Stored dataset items

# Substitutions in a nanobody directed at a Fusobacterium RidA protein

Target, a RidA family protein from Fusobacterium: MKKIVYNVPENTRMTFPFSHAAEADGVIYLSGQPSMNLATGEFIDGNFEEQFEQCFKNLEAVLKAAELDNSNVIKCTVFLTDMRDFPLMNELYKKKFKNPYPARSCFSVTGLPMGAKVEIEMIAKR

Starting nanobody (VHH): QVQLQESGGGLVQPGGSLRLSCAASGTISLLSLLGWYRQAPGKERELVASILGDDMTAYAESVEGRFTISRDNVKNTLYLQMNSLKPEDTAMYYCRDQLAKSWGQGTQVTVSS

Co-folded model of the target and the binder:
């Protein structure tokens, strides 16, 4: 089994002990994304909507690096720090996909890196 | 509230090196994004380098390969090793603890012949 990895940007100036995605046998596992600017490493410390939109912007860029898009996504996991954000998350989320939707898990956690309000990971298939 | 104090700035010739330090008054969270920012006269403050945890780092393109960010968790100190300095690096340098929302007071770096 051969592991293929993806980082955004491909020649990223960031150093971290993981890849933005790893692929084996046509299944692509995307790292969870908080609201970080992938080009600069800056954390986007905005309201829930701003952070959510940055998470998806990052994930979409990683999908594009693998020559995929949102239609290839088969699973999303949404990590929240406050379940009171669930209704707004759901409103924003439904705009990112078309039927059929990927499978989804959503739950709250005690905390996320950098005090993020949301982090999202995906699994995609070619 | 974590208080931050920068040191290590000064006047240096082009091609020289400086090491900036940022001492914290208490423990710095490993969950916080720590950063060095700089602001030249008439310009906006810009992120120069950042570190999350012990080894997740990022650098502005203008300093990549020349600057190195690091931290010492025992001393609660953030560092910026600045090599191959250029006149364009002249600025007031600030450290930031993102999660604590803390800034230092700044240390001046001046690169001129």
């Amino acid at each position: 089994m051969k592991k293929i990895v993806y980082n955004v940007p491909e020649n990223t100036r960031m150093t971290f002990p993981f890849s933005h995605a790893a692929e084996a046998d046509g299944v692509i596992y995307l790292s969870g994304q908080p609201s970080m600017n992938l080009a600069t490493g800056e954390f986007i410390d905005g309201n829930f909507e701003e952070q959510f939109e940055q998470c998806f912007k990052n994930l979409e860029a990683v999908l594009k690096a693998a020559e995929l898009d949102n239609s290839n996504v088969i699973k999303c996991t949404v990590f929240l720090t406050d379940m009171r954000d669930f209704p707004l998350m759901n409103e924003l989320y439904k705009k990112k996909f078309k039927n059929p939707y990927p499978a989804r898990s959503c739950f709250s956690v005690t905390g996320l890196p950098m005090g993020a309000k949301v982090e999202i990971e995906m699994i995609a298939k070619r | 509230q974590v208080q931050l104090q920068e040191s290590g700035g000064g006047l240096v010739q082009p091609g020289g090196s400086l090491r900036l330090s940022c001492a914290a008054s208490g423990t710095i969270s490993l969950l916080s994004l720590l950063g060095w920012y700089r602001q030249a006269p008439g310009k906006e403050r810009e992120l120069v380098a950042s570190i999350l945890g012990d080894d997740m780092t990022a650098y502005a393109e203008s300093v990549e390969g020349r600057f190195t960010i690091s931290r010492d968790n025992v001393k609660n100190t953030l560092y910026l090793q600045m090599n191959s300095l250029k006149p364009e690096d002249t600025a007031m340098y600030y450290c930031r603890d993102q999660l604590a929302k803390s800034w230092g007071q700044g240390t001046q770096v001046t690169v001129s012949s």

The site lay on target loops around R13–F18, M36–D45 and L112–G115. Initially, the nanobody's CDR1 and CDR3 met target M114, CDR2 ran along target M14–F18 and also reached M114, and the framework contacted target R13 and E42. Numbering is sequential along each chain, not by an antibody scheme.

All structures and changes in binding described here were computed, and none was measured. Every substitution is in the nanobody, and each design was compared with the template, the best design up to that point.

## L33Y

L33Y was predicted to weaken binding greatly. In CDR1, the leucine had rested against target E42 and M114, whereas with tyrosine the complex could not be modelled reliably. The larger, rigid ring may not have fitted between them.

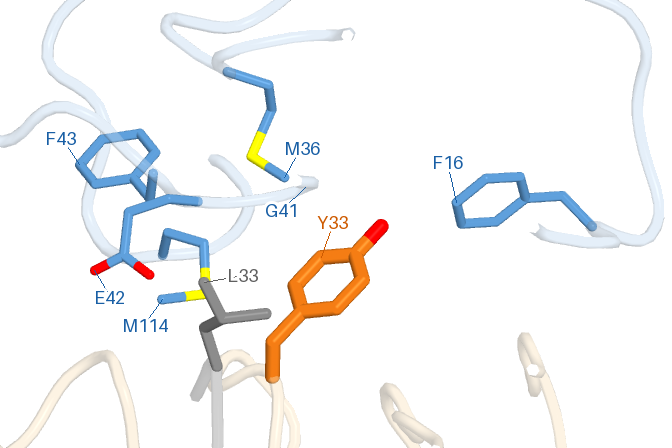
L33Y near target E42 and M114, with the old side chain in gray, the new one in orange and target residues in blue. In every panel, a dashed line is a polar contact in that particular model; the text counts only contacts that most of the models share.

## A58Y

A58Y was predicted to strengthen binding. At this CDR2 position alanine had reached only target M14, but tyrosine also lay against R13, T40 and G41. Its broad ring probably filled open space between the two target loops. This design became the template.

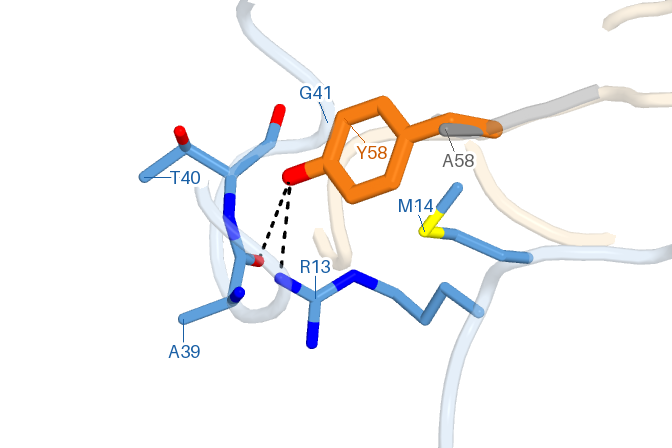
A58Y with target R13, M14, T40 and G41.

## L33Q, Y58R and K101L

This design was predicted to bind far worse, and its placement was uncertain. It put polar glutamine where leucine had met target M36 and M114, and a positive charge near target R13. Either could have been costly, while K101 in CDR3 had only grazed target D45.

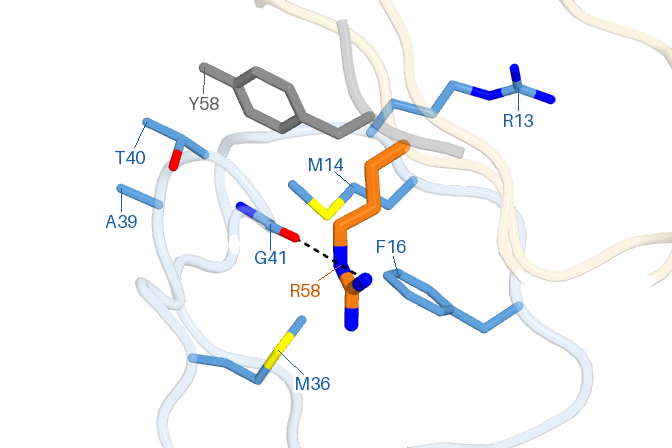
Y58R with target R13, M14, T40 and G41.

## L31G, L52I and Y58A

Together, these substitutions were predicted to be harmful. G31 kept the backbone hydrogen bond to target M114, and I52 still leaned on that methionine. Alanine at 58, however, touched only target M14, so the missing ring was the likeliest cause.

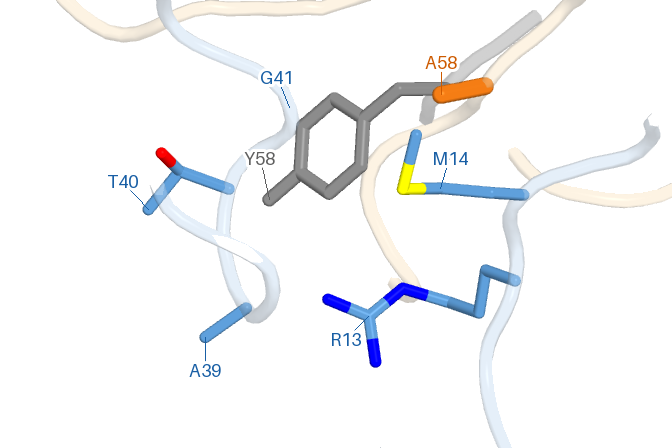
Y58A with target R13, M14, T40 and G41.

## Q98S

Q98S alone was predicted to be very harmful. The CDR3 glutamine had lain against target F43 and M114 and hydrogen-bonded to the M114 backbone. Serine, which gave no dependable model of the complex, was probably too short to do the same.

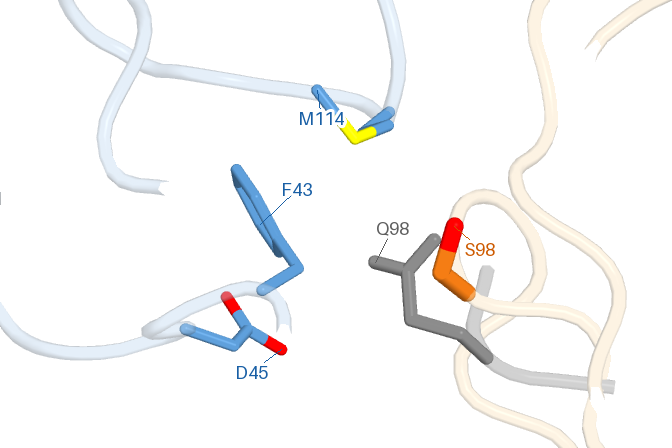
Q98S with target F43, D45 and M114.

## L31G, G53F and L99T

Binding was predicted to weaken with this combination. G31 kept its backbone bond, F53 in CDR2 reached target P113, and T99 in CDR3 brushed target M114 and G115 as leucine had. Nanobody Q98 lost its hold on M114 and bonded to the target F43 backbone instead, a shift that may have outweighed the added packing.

▶ _TASK REQUIREMENTS_: Copy every line of the records above that contains "Fusobacterium".

▶ _RESULT OF THIS TASK_:
# Substitutions in a nanobody directed at a Fusobacterium RidA protein
Target, a RidA family protein from Fusobacterium: MKKIVYNVPENTRMTFPFSHAAEADGVIYLSGQPSMNLATGEFIDGNFEEQFEQCFKNLEAVLKAAELDNSNVIKCTVFLTDMRDFPLMNELYKKKFKNPYPARSCFSVTGLPMGAKVEIEMIAKR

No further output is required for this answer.